Cuando nosotros llegamos  ya la policía había hecho lo suyo. Era inútil pedir  colaboración, no obstante, intenté algo.

- ¡Hola,  Maineri! ¿Hay algo concreto?

- Todavía no se sabe nada, estamos investigando- me contestó el oficial Raúl Maineri, un gran muchacho con el que habíamos  salido de farra varias veces y hasta habíamos ido a la cancha a ver fútbol. Era casi de mi edad. Un buen tipo que, inexplicablemente en un policía de mi país, no era autoritario. Pero, pero, era un policía, o sea, que no soltaría presa. Ahora bien, yo intentaría ablandarlo.

- ¿No se puede mirar algo?- pregunté con suavidad.

- Sólo pueden sacar fotos, Bernal.

Ya sabía yo lo que  significaba: me llamaba por el apellido cuando se ponía   el  uniforme.

- Mirá, Raúl, sólo una ojeada. Si esto es lo que me parece, tendré una primicia para vos que te va a hacer ganar un ascenso.

Como buen policía trató de sonsacarme.

- ¿Y cómo llegaste a esa deducción? No me digas que te vas a dedicar a detective privado. Además, ¿qué tiene que ver tu descubrimiento con este asunto?

- Por el momento es sólo una hipótesis, no hay nada confirmado. Lo único que te puedo decir es que tiene que ver con cintas grabadas.

- No me engañes, flaco, porque te meto en cana- estaba aflojando-. No te podés llevar nada, esto tal como está tiene que pasar a manos del juez. Por más que te deje  mirar no vas a ver nada. Hay cintas de grabación, ropa usada, cacharros viejos de cocina y una libreta de direcciones con hojas arrancadas.

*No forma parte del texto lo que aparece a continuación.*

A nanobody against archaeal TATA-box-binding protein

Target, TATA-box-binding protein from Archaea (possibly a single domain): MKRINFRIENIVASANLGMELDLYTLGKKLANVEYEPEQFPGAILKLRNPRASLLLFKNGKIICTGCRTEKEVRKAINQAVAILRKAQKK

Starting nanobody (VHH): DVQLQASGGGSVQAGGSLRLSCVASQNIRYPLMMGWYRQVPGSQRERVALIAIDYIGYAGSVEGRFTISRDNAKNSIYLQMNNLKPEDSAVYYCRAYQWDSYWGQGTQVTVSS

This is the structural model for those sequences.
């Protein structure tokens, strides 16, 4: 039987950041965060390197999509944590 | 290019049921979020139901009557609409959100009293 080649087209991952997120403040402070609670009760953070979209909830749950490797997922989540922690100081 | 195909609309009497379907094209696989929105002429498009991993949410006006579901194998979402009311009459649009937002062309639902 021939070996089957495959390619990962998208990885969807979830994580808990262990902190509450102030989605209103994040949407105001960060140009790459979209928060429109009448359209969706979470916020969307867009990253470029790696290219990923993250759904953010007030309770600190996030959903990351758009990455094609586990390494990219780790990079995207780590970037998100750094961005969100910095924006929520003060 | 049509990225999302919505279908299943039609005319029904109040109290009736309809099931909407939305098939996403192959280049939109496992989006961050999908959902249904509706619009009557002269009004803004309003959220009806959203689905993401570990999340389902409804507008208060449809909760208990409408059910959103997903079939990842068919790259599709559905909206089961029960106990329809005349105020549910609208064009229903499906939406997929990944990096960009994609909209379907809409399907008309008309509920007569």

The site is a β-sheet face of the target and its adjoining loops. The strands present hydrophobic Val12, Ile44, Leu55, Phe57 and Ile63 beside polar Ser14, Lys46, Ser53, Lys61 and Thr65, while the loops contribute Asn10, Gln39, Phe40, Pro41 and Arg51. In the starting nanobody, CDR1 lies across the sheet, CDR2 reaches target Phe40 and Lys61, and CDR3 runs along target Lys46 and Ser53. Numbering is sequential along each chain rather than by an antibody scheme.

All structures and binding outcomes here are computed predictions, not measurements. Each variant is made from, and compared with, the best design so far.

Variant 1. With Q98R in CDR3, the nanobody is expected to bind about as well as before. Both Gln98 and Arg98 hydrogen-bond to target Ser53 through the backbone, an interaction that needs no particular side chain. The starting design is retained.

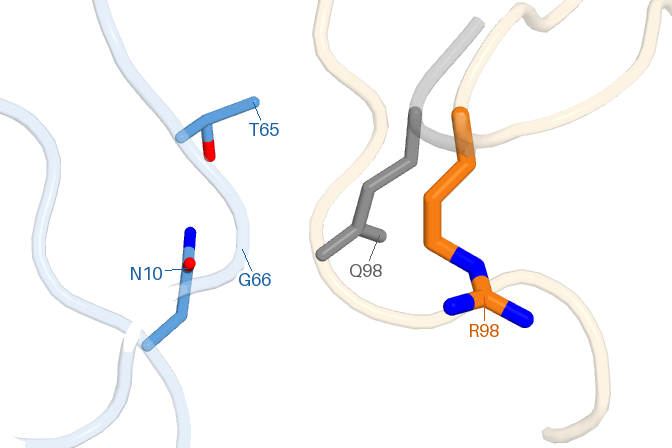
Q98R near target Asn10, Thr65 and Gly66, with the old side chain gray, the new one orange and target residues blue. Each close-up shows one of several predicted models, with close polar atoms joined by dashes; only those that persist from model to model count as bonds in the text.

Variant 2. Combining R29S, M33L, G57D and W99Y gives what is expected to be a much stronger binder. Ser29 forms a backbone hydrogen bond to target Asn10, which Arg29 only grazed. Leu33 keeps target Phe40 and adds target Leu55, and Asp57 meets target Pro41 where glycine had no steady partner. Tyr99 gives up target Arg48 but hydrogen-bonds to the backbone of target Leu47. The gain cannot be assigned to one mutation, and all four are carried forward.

- Sólo quiero mirar, Raúl. Decíle al agente que me acompañe  si me tenés desconfianza.

- Alvarez, acompañe al periodista y al fotógrafo a echar una mirada – dijo, y luego agregó sonriendo- ¡Y no lo pierda de vista a Bernal!

Tuve ganas de insultarlo, pero me contuve. El agente era  un muchacho joven que no me pareció demasiado entusiasmado con su trabajo; hábilmente lo entretuve en el breve recorrido mientras mi compañero sacaba las fotos y, en un descuido, cubrí con uno de mis zapatos  un pedazo de cinta  de grabación que había en el piso. Luego, sin darle importancia, lo saqué como quien saca una basura y lo guardé en un bolsillo de mi pantalón. No era mucho aunque al menos era algo.

5

Después de terminar en el diario la nota, en la que dejé entrever la sospecha de un asesinato, volví a mi casa, a media tarde. Si se confirmaba lo que yo pensaba el círculo empezaba a cerrarse. Esperaba poder salir de él a tiempo. Uní, como me había enseñado un amigo, técnico de televisión, ambos extremos del segmento de cinta que había traído a otra cinta mía previamente cortada con mucho cuidado y, al final, la pude escuchar. No me había equivocado, contenía un pequeño trozo en inglés en el que pude reconocer algunas de las voces de mi grabación. Alguien o algunos intentaban decirme algo, y alguien o algunos trataban de impedirlo.

Sería conveniente pedir protección policial, pero no podía arriesgarme, en cuanto la policía metiera sus narices todo se iría al diablo.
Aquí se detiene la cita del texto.